In contrast to, for example, candid shots or street photography, in staged photography, little is left to chance. The photographer's role is also not that of an objective observer who documents what is happening around him. After all, according to this view, a photo is not a realistic representation of a fleeting moment, but a creation of the photographer's imagination; the photographer tries to create a new reality with his work. Post-processing also plays an important role in the creation of a conceptual photo. For example, elements of different images can be superimposed and next to each other. Practitioners of this genre often work in a studio, or seek out a special location to take their photos.

==History==
American critic A. D. Coleman proposed the term directorial mode attempting to define the emerging genre in his 1976 article for Artforum magazine. The term staged photography was introduced in 1987 in two publications: Andy Grundberg's and Kathleen McCarthy Gauss' Photography and Art. Interactions since 1946 and Anne H. Hoy's Fabrications. Staged, Altered, and Appropriated Photographs.

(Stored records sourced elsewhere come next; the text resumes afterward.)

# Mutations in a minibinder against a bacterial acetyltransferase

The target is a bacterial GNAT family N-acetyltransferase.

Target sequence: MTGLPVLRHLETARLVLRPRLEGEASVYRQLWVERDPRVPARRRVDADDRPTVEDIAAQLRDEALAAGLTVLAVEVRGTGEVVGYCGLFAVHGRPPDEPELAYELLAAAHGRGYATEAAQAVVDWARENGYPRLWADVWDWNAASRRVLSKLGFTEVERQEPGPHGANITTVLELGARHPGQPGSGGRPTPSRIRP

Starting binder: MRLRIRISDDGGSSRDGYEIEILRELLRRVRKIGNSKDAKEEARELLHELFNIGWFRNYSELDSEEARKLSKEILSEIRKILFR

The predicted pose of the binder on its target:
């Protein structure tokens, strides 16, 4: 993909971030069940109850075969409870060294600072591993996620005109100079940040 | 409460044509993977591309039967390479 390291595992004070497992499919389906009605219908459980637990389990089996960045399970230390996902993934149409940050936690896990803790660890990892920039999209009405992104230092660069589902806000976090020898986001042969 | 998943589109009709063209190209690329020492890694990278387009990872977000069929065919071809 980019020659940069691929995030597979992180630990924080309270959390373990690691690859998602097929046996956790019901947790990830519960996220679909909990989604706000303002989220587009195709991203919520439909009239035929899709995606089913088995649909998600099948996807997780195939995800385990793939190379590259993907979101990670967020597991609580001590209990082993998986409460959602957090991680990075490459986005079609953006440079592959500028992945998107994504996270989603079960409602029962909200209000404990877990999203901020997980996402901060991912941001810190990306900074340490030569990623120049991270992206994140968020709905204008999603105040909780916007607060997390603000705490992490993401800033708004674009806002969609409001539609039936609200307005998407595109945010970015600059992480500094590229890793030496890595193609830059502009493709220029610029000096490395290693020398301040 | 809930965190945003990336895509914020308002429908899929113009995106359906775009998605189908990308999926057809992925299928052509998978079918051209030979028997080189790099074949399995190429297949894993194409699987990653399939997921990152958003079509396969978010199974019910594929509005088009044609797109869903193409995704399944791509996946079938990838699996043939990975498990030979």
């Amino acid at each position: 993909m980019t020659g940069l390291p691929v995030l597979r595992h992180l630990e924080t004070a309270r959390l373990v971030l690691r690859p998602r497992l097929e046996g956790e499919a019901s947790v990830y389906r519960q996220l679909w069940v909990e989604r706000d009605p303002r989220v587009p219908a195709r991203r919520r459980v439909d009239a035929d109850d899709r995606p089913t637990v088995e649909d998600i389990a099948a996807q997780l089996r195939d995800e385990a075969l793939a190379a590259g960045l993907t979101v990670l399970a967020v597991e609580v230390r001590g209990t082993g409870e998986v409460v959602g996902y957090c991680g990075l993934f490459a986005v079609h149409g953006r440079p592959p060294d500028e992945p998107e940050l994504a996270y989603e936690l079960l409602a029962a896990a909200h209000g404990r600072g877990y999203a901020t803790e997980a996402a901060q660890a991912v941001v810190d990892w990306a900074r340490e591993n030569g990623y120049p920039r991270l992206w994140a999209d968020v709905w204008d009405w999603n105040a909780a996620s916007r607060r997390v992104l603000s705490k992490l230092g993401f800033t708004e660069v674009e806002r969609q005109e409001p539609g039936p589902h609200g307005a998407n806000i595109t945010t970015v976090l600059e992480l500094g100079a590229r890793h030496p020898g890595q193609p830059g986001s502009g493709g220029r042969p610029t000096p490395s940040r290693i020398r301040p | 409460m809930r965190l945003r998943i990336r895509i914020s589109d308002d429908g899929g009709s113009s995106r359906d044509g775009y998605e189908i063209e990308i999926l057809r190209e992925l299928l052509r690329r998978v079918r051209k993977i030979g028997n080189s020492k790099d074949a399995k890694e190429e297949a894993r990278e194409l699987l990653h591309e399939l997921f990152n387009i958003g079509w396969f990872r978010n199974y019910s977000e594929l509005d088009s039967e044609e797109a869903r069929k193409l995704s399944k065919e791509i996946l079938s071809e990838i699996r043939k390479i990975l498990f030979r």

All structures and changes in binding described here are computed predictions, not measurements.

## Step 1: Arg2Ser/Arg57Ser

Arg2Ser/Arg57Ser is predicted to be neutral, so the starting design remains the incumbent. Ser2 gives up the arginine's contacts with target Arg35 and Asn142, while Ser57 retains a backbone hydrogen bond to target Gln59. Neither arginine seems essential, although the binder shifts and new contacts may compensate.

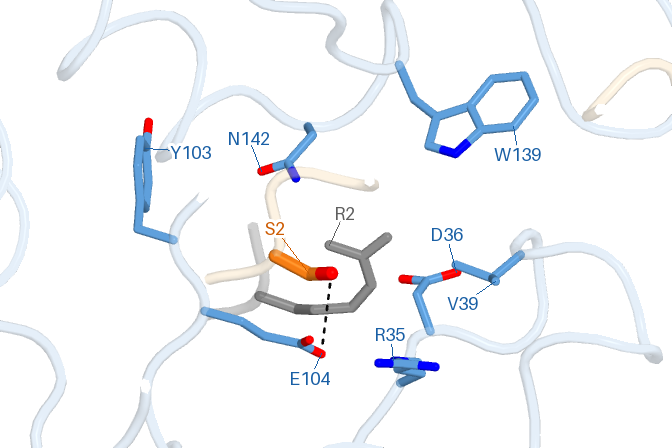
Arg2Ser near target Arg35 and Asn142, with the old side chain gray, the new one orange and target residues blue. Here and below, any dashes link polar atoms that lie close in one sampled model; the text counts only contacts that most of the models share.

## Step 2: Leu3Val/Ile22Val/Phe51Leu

Today the term is often used as a hyperonym for such picture-making (as opposed to picture-taking) concepts as fabricated, manipulated, creative, constructed, arranged, directorial, and tableau photography.

In the Netherlands, staged photography started in the 1980s with theatrical still lifes created in the studio. The exhibitions Staged Photo Events (1982) in the Lijnbaan Center in Rotterdam and Fotografia Buffa (1986) in the Groninger Museum were influential. Well-known Dutch photographers who practice this genre are Rommert Boonstra, co-founder of the Rotterdam School, Teun Hocks, Pieter Laurens Mol, Paul de Nooijer and Erwin Olaf.

Other representatives of staged photography are Philip-Lorca diCorcia, Jeff Wall, Bruce Charlesworth, Tono Stano, Nanna Bisp Büchert, Lis Steincke, and Joel-Peter Witkin.